++++ Records provided ++++
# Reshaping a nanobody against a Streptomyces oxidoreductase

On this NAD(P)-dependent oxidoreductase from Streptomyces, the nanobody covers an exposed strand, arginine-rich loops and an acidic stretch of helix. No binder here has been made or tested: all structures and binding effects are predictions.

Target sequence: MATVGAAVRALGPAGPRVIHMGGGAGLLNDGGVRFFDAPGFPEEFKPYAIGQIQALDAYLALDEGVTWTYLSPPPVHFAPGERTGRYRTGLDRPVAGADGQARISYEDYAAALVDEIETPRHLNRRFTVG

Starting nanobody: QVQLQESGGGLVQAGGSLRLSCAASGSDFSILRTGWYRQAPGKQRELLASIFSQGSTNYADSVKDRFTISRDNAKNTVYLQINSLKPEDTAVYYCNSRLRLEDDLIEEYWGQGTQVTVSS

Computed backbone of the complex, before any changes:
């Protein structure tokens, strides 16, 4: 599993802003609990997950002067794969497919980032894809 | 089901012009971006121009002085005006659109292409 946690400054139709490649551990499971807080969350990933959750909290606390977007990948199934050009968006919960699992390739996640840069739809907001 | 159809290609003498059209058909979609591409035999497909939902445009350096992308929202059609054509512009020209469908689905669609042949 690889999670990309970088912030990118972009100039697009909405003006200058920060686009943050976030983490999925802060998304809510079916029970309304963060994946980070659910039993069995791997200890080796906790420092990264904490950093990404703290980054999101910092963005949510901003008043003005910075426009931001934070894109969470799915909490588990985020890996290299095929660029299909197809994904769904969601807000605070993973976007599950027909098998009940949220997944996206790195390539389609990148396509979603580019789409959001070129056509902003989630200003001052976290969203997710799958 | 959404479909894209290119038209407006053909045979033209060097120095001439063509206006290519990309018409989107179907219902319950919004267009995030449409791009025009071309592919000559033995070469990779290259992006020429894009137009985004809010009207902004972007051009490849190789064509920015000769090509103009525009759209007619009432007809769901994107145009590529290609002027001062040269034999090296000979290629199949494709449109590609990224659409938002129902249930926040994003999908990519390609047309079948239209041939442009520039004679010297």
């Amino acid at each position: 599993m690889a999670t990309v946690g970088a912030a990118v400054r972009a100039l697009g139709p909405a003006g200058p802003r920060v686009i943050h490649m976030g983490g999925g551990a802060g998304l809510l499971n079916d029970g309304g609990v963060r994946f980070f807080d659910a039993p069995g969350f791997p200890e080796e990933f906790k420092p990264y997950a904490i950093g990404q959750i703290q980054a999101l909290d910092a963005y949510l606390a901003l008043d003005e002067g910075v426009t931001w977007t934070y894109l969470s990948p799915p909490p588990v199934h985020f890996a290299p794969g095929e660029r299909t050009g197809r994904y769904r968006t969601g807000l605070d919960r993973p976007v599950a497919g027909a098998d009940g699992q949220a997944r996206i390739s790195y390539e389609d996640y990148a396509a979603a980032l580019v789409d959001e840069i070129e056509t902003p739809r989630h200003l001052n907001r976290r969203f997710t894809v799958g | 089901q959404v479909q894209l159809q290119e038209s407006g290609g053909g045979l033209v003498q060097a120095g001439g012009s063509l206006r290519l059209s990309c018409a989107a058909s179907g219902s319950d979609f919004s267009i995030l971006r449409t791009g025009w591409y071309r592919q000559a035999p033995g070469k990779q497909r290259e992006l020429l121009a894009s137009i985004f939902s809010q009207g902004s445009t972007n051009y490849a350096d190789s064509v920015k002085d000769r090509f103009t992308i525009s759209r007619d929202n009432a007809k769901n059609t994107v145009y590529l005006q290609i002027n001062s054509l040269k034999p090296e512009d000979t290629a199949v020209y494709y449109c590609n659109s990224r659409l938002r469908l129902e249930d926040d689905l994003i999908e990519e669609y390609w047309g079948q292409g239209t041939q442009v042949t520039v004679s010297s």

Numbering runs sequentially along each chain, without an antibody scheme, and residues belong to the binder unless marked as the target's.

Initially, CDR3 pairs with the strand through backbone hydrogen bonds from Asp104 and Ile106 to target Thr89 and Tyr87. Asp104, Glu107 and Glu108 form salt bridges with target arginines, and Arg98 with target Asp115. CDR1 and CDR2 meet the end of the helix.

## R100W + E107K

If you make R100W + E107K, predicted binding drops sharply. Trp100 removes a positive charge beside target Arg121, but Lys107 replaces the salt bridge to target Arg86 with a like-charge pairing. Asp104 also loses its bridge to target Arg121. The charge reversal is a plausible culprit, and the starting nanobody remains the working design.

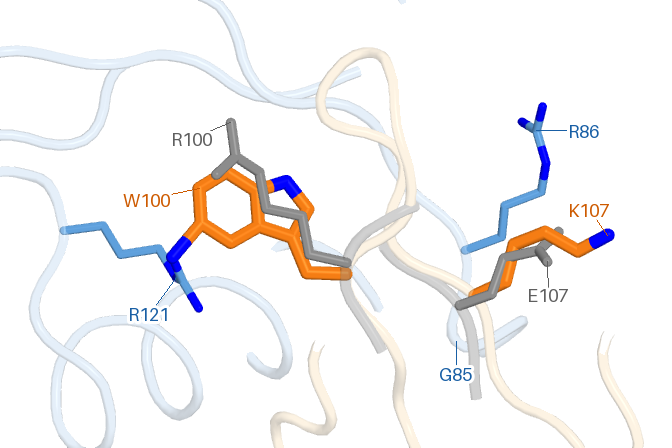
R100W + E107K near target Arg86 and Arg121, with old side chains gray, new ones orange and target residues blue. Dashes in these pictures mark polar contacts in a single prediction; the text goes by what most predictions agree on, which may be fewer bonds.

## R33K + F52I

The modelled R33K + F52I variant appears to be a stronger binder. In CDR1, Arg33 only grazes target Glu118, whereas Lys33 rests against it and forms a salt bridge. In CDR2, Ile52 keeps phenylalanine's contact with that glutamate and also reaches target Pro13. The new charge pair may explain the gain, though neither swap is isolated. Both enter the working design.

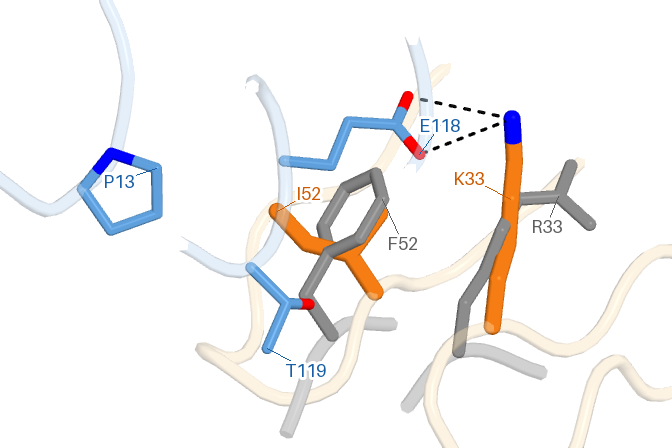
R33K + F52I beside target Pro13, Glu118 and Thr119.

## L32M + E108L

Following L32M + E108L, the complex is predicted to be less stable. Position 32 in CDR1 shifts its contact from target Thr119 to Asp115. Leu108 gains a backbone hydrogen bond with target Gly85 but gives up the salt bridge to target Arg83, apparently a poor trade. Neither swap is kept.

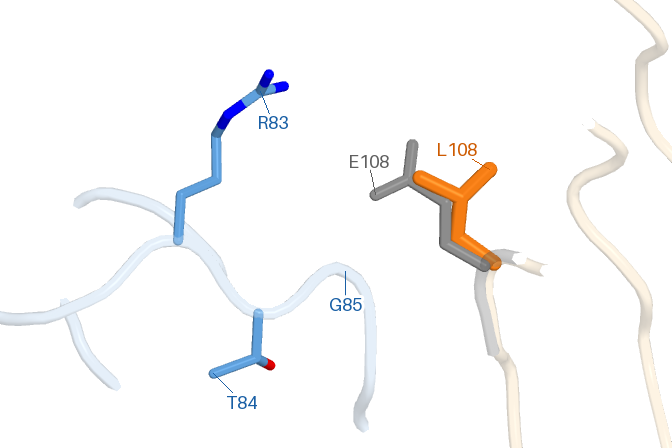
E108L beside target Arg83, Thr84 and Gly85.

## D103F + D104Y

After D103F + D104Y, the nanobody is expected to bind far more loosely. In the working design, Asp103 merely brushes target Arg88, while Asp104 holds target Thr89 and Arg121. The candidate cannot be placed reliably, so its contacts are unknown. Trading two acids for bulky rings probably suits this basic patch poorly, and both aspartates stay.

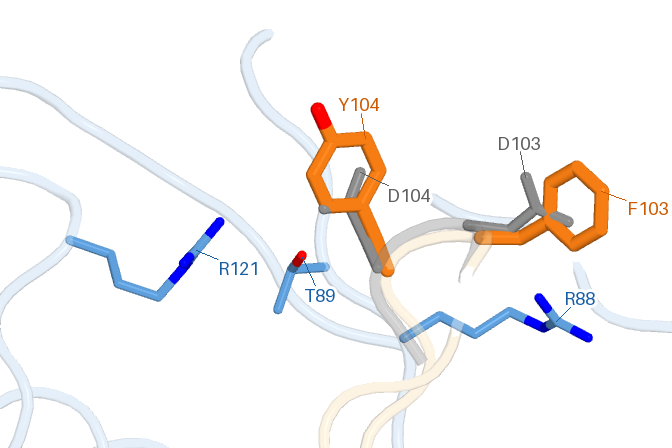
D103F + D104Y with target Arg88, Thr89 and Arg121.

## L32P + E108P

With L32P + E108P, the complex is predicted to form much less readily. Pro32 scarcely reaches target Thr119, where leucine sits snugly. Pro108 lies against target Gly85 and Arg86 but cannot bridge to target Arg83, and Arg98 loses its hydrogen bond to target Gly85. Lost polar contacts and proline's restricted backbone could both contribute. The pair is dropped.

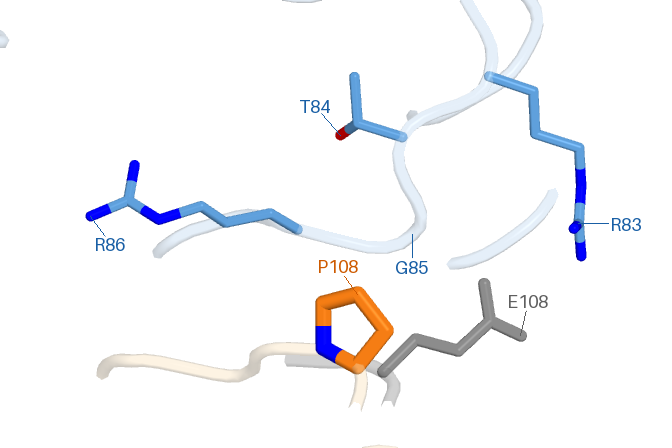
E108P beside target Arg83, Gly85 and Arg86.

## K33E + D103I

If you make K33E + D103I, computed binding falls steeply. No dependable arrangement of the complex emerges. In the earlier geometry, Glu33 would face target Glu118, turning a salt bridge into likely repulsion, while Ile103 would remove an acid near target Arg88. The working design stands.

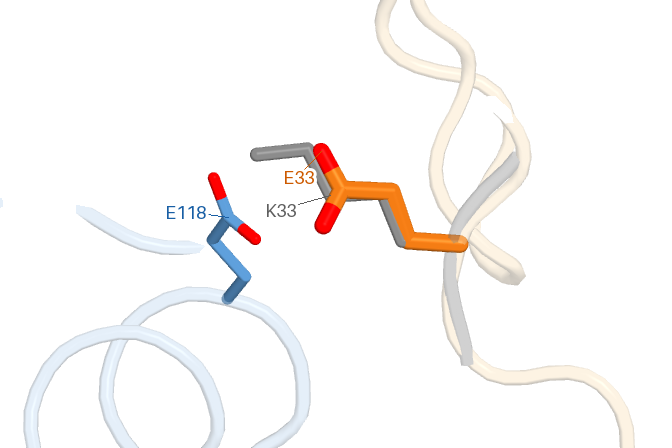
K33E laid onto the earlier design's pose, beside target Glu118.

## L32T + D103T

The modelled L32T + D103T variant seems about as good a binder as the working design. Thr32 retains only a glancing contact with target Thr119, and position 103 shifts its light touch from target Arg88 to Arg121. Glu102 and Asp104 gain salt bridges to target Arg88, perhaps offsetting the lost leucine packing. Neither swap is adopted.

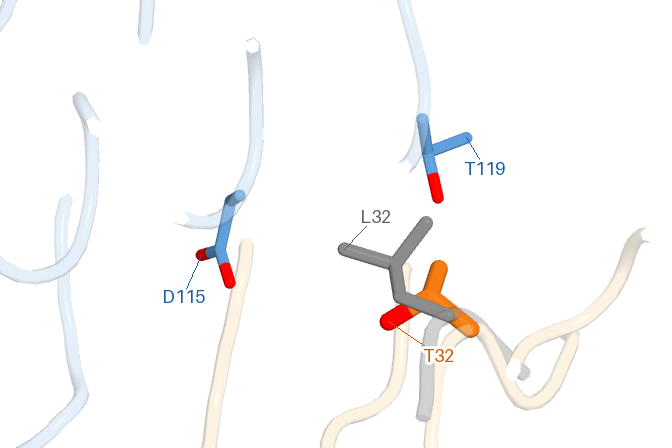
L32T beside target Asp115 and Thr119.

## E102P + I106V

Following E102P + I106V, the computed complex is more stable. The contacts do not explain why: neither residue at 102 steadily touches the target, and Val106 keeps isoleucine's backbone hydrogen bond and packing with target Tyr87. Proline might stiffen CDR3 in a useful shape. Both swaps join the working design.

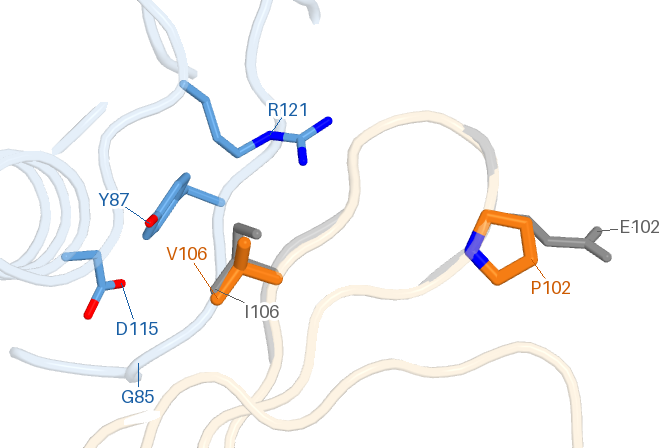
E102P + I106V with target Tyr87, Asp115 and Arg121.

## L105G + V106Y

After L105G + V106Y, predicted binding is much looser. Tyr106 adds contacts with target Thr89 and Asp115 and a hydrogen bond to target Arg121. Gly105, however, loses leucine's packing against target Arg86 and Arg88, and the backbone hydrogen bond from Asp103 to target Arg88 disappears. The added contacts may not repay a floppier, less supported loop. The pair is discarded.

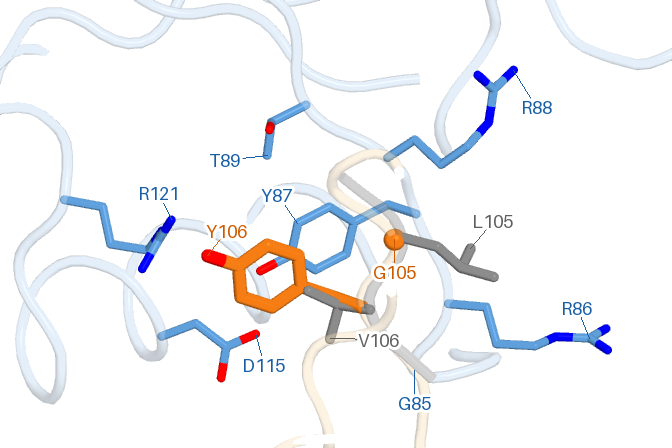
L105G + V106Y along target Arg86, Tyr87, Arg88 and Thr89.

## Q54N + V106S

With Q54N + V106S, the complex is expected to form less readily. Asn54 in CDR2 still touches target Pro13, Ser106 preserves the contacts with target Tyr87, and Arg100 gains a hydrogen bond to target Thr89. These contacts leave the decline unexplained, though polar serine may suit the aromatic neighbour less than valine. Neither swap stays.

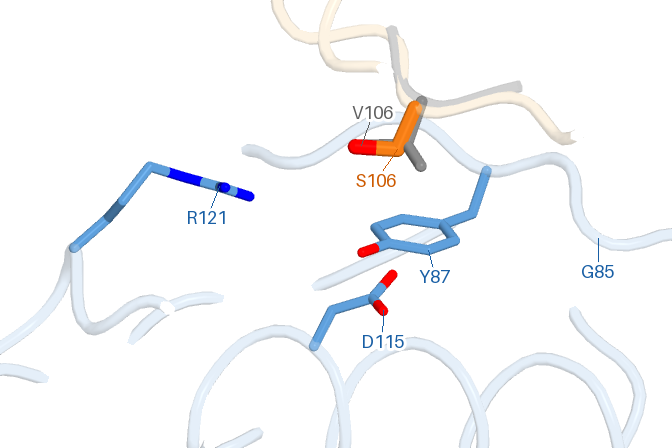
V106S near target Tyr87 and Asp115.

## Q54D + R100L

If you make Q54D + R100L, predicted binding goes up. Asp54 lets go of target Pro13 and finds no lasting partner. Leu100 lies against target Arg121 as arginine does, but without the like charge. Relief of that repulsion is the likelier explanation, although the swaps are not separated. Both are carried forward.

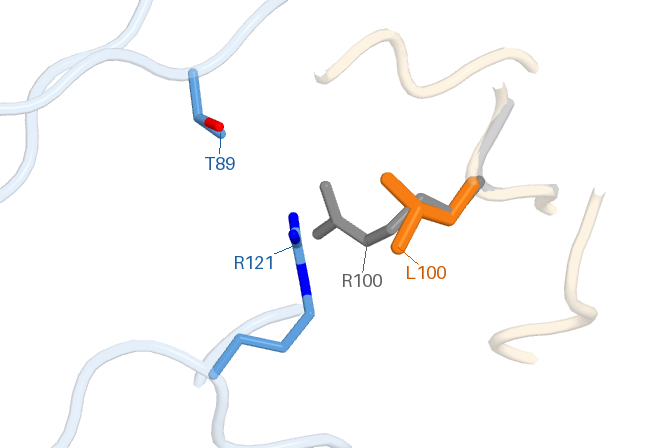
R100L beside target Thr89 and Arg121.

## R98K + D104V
++++
*Task directions*. For this exercise, return exactly the lines above from the line with "The modelled R33K" through the line with "## L32T + D103T", both included. Do not copy the pictures.

*Final answer*.
The modelled R33K + F52I variant appears to be a stronger binder. In CDR1, Arg33 only grazes target Glu118, whereas Lys33 rests against it and forms a salt bridge. In CDR2, Ile52 keeps phenylalanine's contact with that glutamate and also reaches target Pro13. The new charge pair may explain the gain, though neither swap is isolated. Both enter the working design.

R33K + F52I beside target Pro13, Glu118 and Thr119.

## L32M + E108L

Following L32M + E108L, the complex is predicted to be less stable. Position 32 in CDR1 shifts its contact from target Thr119 to Asp115. Leu108 gains a backbone hydrogen bond with target Gly85 but gives up the salt bridge to target Arg83, apparently a poor trade. Neither swap is kept.

E108L beside target Arg83, Thr84 and Gly85.

## D103F + D104Y

After D103F + D104Y, the nanobody is expected to bind far more loosely. In the working design, Asp103 merely brushes target Arg88, while Asp104 holds target Thr89 and Arg121. The candidate cannot be placed reliably, so its contacts are unknown. Trading two acids for bulky rings probably suits this basic patch poorly, and both aspartates stay.

D103F + D104Y with target Arg88, Thr89 and Arg121.

## L32P + E108P

With L32P + E108P, the complex is predicted to form much less readily. Pro32 scarcely reaches target Thr119, where leucine sits snugly. Pro108 lies against target Gly85 and Arg86 but cannot bridge to target Arg83, and Arg98 loses its hydrogen bond to target Gly85. Lost polar contacts and proline's restricted backbone could both contribute. The pair is dropped.

E108P beside target Arg83, Gly85 and Arg86.

## K33E + D103I

If you make K33E + D103I, computed binding falls steeply. No dependable arrangement of the complex emerges. In the earlier geometry, Glu33 would face target Glu118, turning a salt bridge into likely repulsion, while Ile103 would remove an acid near target Arg88. The working design stands.

K33E laid onto the earlier design's pose, beside target Glu118.

## L32T + D103T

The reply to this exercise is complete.